PURPOSE. To characterize the outward chloride currents (Cl_OR) in single acinar cells isolated from the rabbit superior lacrimal gland (RSLG) to investigate the hypothesis that Cl_OR may have a role in regulating the volume of RSLG acini.

METHODS. Cl_OR was characterized by using patch-clamp electrophysiology. Confocal microscopy was used to measure intracellular calcium concentration ([Ca²⁺]_i) and cell volume. Cell volume was altered by superfusing the cells with a hyposmotic solution.

RESULTS. The Cl_OR current contributed 33% of total membrane conductance. With normal osmotic conditions, the Cl_OR current was activated by [Ca²⁺]_i with an EC₅₀ of 10^–8 M. A decrease in intracellular pH from 7.4 to 6.8 totally inhibited Cl_OR current activity. Continuous superfusion of hyposmotic solution caused (1) an increase in cell volume that peaked within 4 minutes and gradually returned to baseline levels after 12 minutes, (2) an increase in [Ca²⁺]_i that peaked between 6 and 8 minutes and gradually returned to baseline levels after 15 minutes, and (3) an increase the Cl_OR current that peaked within 6 minutes after commencement of perfusion and quickly returned to baseline levels.

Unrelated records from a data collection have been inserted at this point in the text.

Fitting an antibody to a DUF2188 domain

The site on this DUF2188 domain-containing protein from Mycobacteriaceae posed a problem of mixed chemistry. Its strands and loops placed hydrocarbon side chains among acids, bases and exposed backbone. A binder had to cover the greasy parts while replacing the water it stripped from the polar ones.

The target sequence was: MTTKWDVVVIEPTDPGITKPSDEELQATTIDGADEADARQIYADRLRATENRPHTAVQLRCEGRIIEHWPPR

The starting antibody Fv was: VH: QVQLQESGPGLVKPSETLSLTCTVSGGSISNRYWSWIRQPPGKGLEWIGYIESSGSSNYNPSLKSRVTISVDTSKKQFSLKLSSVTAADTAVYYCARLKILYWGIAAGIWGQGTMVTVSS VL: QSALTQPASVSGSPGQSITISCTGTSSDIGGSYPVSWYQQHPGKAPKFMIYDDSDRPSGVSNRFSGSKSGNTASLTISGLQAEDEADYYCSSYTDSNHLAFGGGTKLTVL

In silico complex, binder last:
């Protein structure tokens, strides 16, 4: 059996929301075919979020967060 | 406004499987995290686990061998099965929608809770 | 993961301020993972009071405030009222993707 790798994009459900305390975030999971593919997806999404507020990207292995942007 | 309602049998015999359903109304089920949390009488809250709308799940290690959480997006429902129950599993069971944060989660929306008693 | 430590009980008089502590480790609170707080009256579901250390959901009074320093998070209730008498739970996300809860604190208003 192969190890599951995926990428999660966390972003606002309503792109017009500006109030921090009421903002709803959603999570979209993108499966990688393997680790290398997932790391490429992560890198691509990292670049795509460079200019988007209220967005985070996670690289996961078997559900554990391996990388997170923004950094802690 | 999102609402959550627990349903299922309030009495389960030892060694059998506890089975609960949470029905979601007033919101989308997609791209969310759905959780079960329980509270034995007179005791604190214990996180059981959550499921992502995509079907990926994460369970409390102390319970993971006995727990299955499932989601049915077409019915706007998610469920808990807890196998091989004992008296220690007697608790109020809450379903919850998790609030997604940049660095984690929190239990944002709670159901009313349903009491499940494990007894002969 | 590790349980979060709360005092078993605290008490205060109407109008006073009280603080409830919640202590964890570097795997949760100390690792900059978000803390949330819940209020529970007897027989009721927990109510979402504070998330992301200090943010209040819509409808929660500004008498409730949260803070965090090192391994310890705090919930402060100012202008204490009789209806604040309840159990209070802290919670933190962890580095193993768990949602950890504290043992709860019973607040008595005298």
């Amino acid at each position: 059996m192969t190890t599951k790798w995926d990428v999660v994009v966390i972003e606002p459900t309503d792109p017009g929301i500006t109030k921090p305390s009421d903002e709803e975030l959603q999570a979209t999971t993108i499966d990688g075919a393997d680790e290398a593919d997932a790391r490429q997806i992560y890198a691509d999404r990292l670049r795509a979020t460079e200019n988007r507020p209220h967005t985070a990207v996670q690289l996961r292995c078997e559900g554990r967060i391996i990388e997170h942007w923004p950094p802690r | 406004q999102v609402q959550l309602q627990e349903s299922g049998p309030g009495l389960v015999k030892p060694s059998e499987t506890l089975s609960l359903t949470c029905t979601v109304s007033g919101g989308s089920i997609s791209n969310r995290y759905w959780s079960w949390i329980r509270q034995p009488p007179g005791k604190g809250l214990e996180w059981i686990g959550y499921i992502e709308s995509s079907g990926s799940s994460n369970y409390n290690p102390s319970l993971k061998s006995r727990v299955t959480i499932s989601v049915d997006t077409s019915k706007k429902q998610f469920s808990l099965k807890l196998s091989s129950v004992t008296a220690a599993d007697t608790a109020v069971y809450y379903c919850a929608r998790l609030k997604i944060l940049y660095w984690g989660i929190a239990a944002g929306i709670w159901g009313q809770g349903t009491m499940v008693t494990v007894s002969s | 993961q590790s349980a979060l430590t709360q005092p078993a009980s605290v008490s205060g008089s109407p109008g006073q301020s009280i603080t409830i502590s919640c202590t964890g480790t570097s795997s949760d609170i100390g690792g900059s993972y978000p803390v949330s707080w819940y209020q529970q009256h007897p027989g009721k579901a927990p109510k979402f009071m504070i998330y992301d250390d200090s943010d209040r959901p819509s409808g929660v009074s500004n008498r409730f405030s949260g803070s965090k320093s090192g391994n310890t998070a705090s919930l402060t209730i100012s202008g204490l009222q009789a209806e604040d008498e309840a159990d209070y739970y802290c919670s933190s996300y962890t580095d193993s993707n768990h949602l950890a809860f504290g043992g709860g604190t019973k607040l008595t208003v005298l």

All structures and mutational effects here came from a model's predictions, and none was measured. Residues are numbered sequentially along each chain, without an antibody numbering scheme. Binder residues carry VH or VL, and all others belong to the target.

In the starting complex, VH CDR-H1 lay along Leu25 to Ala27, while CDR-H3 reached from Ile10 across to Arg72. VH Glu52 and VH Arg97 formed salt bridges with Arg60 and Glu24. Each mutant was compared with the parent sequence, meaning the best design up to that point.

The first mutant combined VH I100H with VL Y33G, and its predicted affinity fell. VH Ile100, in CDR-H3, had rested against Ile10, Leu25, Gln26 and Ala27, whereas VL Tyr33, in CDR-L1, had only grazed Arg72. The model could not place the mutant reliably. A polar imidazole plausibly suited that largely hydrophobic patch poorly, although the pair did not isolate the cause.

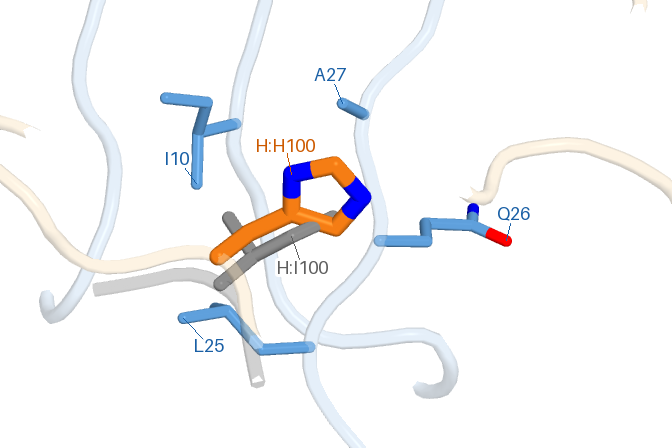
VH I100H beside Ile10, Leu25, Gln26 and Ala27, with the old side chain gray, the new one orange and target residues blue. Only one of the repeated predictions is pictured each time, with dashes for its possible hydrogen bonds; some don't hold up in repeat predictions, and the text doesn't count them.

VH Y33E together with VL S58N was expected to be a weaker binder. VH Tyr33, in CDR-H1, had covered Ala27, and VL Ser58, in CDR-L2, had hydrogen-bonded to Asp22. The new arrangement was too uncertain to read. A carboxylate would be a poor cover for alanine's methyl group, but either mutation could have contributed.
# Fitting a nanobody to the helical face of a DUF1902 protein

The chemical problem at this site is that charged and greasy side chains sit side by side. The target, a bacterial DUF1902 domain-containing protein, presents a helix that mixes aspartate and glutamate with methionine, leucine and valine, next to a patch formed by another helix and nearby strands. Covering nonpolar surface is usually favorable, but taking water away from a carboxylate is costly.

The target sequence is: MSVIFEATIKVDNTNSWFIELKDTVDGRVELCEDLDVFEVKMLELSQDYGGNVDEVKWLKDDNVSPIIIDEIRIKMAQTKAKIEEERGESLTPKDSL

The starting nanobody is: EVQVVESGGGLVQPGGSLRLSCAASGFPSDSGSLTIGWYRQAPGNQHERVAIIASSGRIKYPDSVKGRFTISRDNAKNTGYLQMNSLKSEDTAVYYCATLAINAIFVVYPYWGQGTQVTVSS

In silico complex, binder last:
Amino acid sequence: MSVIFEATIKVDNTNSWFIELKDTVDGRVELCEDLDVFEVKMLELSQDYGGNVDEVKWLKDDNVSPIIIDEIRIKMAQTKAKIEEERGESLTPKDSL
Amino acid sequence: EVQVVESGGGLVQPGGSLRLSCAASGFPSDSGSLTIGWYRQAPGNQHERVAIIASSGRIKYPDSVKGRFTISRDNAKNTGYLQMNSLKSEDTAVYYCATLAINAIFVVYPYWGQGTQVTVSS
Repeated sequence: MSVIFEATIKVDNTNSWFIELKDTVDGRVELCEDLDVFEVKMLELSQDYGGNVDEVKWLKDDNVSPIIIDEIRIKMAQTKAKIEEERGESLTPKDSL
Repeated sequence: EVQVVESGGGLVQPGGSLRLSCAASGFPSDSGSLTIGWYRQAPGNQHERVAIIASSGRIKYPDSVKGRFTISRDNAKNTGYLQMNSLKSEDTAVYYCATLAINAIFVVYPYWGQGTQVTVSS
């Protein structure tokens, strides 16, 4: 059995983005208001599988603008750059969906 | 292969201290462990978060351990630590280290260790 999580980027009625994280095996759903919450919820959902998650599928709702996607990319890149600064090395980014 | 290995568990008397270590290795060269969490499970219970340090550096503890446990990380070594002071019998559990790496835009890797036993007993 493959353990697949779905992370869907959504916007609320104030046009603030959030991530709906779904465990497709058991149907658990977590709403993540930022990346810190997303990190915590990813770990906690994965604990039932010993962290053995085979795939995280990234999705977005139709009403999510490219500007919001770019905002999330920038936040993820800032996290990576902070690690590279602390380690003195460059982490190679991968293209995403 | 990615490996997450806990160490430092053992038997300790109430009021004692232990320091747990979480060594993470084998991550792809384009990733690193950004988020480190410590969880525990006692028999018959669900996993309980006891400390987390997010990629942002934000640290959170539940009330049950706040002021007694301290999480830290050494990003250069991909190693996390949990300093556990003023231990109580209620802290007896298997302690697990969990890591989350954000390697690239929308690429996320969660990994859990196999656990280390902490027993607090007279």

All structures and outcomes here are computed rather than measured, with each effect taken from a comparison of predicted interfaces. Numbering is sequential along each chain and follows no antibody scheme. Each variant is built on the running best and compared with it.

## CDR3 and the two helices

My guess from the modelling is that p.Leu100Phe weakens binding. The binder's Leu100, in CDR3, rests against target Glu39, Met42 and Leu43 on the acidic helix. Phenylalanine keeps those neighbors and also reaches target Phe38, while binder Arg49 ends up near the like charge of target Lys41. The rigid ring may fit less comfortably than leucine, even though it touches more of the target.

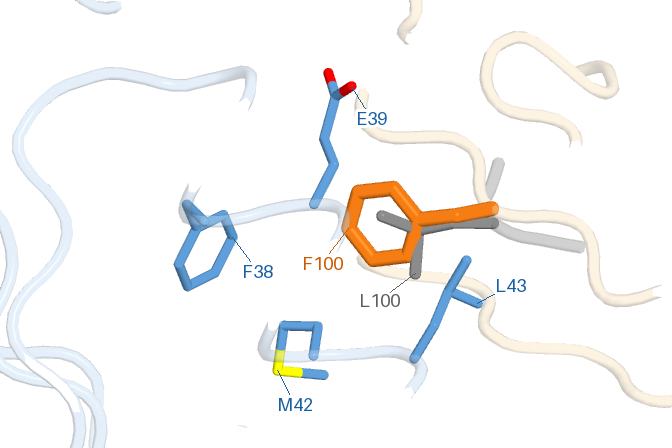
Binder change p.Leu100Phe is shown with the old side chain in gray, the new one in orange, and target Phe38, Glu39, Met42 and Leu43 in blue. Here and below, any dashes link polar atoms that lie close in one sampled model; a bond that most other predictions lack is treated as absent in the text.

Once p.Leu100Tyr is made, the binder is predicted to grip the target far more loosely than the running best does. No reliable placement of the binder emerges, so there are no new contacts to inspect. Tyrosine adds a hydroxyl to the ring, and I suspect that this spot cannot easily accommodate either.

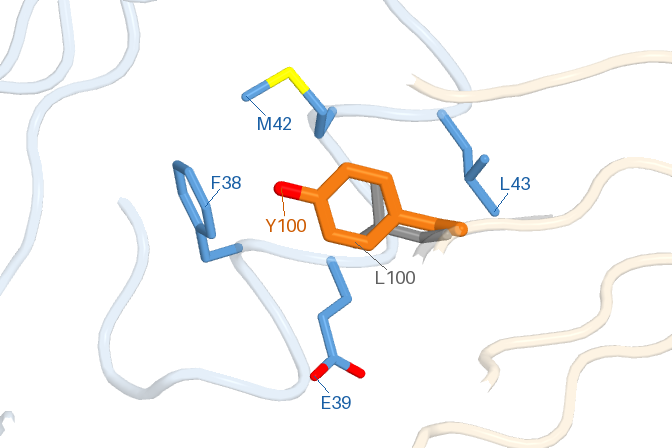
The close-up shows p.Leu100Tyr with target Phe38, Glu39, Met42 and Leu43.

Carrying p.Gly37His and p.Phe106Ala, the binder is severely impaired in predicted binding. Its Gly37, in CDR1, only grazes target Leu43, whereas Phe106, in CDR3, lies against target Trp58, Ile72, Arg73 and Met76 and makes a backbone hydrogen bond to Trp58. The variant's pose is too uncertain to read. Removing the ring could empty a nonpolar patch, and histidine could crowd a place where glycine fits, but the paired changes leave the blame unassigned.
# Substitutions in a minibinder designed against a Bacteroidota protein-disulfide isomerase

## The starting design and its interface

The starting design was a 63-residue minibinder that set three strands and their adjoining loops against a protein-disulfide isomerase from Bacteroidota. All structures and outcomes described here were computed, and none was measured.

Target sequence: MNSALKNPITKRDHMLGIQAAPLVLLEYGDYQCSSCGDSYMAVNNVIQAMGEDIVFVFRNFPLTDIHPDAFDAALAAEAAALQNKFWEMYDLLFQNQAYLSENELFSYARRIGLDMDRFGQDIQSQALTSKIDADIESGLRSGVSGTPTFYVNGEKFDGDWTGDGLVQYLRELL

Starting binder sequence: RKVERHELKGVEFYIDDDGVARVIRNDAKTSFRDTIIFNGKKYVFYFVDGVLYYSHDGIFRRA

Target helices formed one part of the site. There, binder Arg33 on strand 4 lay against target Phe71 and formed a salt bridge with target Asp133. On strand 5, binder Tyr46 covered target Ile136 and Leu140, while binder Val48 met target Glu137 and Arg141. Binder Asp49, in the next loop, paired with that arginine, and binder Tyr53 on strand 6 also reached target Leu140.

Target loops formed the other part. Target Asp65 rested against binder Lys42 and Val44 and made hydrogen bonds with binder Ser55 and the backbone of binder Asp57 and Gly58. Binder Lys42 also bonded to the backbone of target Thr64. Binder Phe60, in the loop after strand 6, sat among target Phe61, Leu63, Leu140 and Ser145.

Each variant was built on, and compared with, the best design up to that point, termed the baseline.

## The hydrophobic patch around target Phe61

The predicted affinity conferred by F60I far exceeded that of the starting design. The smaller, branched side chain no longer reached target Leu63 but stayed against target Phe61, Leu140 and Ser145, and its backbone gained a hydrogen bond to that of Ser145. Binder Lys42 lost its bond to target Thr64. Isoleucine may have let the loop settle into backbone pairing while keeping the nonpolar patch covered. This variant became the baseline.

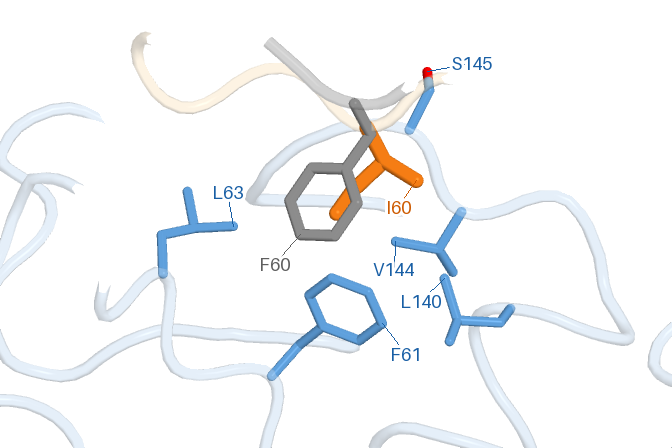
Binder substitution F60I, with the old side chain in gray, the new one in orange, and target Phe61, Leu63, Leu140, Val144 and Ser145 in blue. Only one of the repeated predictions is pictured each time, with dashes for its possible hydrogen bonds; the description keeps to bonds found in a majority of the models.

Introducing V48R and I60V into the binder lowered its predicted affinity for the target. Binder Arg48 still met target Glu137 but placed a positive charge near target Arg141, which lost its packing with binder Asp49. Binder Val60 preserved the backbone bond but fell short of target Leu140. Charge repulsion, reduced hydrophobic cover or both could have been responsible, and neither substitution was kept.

CONCLUSIONS. The Cl_OR current appears to be triggered by an increase in cell volume and then deactivates within the period of raised [Ca²⁺]_i during hyposmotic stress, suggesting that Cl_OR may be an initiating event for volume homeostasis. This effect would be important during RSLG tear secretion, which usually involves cell volume changes and is accompanied by intracellular pH changes in the presence of the raised [Ca²⁺]_i to support secretion.